»»

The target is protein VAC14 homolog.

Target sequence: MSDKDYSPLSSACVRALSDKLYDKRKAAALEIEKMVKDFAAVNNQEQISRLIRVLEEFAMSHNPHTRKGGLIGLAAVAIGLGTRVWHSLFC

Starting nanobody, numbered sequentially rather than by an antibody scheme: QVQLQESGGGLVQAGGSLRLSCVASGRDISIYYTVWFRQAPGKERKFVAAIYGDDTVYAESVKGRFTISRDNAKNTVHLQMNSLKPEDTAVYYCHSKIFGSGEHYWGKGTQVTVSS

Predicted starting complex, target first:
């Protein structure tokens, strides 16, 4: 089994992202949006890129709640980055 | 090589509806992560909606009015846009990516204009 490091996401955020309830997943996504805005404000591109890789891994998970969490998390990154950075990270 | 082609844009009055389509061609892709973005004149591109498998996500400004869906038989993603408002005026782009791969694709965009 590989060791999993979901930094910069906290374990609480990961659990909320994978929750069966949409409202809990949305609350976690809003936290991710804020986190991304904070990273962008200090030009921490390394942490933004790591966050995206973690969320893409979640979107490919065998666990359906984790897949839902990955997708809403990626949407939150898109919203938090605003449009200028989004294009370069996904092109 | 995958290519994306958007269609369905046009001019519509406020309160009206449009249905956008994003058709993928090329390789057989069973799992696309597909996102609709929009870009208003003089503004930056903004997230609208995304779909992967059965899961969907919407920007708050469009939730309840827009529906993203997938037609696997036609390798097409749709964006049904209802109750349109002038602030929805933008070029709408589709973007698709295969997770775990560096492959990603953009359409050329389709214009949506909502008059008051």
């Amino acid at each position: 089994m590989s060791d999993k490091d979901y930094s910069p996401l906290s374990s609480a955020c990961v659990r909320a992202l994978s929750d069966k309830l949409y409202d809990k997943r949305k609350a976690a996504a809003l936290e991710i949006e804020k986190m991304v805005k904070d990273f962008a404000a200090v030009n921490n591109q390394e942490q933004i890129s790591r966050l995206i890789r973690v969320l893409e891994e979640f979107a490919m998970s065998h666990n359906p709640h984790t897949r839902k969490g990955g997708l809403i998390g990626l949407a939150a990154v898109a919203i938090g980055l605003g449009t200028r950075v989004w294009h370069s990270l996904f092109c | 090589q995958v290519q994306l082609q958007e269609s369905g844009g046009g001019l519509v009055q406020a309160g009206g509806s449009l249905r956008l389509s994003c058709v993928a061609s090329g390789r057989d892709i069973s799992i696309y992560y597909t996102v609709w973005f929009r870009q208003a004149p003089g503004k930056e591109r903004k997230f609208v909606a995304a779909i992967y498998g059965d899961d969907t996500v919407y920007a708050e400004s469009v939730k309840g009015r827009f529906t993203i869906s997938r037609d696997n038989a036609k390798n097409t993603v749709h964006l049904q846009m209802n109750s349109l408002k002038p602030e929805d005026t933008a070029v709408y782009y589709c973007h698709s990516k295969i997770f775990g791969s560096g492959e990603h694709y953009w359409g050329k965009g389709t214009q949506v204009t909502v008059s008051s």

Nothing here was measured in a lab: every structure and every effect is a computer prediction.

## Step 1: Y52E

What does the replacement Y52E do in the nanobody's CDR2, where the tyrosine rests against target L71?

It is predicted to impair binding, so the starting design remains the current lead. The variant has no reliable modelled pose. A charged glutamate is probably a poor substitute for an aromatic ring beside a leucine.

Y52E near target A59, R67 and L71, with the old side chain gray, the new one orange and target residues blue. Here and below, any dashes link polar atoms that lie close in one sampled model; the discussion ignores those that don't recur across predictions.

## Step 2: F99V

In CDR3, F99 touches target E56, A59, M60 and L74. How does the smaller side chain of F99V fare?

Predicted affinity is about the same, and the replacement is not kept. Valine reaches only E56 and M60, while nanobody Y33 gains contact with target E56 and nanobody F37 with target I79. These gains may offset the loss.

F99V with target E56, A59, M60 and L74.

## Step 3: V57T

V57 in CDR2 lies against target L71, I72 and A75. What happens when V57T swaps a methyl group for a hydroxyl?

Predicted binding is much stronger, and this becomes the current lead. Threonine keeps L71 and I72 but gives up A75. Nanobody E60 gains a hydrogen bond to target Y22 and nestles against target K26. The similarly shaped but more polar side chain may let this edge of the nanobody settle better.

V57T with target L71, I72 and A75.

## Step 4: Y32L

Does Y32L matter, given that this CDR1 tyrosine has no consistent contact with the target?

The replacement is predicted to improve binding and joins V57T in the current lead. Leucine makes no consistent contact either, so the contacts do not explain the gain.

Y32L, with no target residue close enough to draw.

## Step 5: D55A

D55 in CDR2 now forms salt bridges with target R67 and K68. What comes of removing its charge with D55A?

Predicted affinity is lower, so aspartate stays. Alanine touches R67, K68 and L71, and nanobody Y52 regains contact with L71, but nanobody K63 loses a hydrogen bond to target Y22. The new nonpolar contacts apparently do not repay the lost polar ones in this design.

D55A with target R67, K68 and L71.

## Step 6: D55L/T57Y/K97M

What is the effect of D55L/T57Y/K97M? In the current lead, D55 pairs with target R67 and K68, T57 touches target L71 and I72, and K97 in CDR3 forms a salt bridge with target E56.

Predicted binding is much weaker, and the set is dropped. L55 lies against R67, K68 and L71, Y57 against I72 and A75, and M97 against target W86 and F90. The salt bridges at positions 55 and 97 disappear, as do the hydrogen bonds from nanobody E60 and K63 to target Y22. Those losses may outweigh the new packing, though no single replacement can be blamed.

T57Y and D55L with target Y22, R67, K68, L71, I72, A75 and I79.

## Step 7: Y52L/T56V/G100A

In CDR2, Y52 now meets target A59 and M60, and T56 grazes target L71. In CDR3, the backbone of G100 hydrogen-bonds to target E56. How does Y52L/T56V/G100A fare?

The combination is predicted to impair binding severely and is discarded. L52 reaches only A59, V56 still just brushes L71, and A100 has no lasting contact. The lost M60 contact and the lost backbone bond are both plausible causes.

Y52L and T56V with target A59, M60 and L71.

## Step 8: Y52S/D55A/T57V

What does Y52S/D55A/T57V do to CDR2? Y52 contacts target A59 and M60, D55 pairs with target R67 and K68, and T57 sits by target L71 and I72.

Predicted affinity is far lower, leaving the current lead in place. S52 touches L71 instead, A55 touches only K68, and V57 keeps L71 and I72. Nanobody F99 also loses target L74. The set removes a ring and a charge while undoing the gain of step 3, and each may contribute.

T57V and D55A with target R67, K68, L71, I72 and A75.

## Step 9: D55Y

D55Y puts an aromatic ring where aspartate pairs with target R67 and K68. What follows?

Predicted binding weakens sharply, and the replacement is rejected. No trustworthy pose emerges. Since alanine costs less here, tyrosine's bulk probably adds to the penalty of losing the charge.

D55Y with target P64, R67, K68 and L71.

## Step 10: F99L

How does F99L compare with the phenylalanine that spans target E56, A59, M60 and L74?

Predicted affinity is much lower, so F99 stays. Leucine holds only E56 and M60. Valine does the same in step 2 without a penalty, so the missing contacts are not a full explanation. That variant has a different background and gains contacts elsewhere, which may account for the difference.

««

**Try it:**
Consider the entries above and return each line with the string "bridges".

**Task output:**
D55 in CDR2 now forms salt bridges with target R67 and K68. What comes of removing its charge with D55A?
Predicted binding is much weaker, and the set is dropped. L55 lies against R67, K68 and L71, Y57 against I72 and A75, and M97 against target W86 and F90. The salt bridges at positions 55 and 97 disappear, as do the hydrogen bonds from nanobody E60 and K63 to target Y22. Those losses may outweigh the new packing, though no single replacement can be blamed.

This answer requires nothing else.